Dataset items:

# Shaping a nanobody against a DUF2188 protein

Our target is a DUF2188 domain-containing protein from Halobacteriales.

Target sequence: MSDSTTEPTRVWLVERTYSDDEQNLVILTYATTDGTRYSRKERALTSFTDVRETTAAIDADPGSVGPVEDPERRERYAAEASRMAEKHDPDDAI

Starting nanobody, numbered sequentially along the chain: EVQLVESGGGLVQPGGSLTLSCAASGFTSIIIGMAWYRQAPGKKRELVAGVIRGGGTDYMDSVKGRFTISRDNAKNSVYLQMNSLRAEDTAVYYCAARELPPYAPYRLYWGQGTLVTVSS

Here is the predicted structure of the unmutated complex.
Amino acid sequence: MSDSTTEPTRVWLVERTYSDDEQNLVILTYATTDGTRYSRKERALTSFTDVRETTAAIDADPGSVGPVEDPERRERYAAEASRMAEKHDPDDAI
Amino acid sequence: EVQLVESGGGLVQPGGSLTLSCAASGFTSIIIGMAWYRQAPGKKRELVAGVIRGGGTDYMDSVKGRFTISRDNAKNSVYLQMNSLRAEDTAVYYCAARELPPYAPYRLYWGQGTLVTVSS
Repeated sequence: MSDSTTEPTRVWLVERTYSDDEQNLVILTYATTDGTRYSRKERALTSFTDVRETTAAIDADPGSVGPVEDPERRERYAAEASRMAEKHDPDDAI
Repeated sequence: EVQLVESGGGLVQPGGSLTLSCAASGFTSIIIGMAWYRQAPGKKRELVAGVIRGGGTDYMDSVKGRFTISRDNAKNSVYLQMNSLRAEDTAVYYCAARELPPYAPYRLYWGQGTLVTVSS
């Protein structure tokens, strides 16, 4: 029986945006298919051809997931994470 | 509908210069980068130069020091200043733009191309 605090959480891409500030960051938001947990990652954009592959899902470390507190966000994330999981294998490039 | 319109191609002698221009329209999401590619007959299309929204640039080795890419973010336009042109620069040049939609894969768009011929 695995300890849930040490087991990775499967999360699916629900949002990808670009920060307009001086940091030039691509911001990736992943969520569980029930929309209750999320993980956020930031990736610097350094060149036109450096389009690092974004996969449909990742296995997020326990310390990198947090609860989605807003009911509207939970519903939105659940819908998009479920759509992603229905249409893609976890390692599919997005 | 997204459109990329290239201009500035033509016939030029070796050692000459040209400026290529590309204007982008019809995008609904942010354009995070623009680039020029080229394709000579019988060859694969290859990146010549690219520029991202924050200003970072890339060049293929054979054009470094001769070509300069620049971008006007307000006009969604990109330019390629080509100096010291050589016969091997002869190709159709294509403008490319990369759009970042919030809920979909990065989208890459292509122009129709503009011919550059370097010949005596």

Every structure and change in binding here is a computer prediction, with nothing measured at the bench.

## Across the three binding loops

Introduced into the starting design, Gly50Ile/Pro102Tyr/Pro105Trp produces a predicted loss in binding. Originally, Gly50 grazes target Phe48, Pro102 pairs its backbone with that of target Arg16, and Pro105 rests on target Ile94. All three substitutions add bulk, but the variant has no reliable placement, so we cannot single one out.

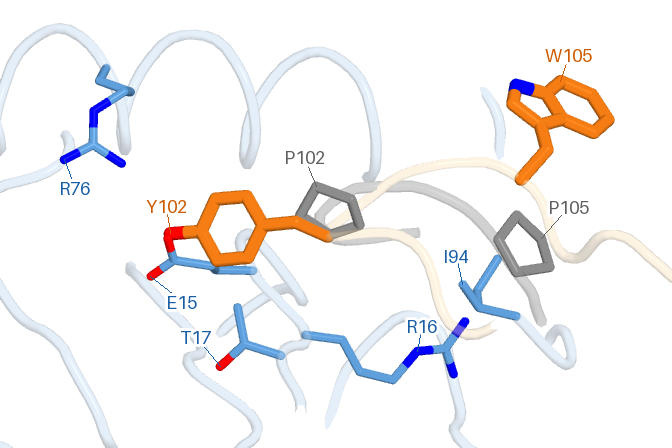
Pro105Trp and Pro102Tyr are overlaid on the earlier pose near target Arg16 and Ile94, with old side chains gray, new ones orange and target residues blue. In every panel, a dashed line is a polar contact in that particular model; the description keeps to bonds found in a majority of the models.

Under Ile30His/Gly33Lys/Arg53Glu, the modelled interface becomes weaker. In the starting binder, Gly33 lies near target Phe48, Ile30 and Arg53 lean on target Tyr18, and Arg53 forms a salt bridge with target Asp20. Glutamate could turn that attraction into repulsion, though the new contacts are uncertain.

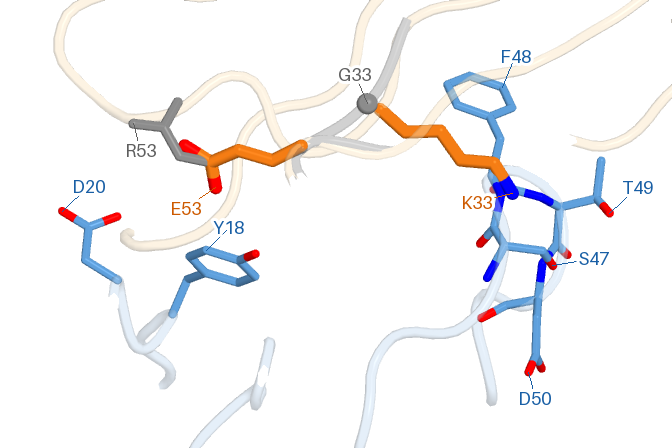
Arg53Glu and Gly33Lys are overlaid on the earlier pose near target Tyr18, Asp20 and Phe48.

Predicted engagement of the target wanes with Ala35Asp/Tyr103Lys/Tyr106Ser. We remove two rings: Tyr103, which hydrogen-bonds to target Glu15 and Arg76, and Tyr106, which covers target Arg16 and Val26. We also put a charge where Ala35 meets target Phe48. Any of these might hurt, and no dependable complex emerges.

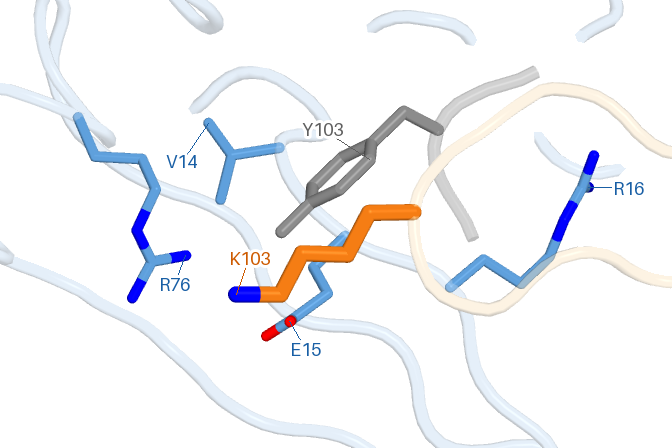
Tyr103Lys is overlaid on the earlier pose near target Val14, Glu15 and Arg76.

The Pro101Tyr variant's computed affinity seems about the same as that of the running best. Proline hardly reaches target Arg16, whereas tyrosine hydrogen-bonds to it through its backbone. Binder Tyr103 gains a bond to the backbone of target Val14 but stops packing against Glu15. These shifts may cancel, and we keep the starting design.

**Exercise:** Check how many lines in the entries contain "three", and reply with that number alone.

**Response to the task:** 2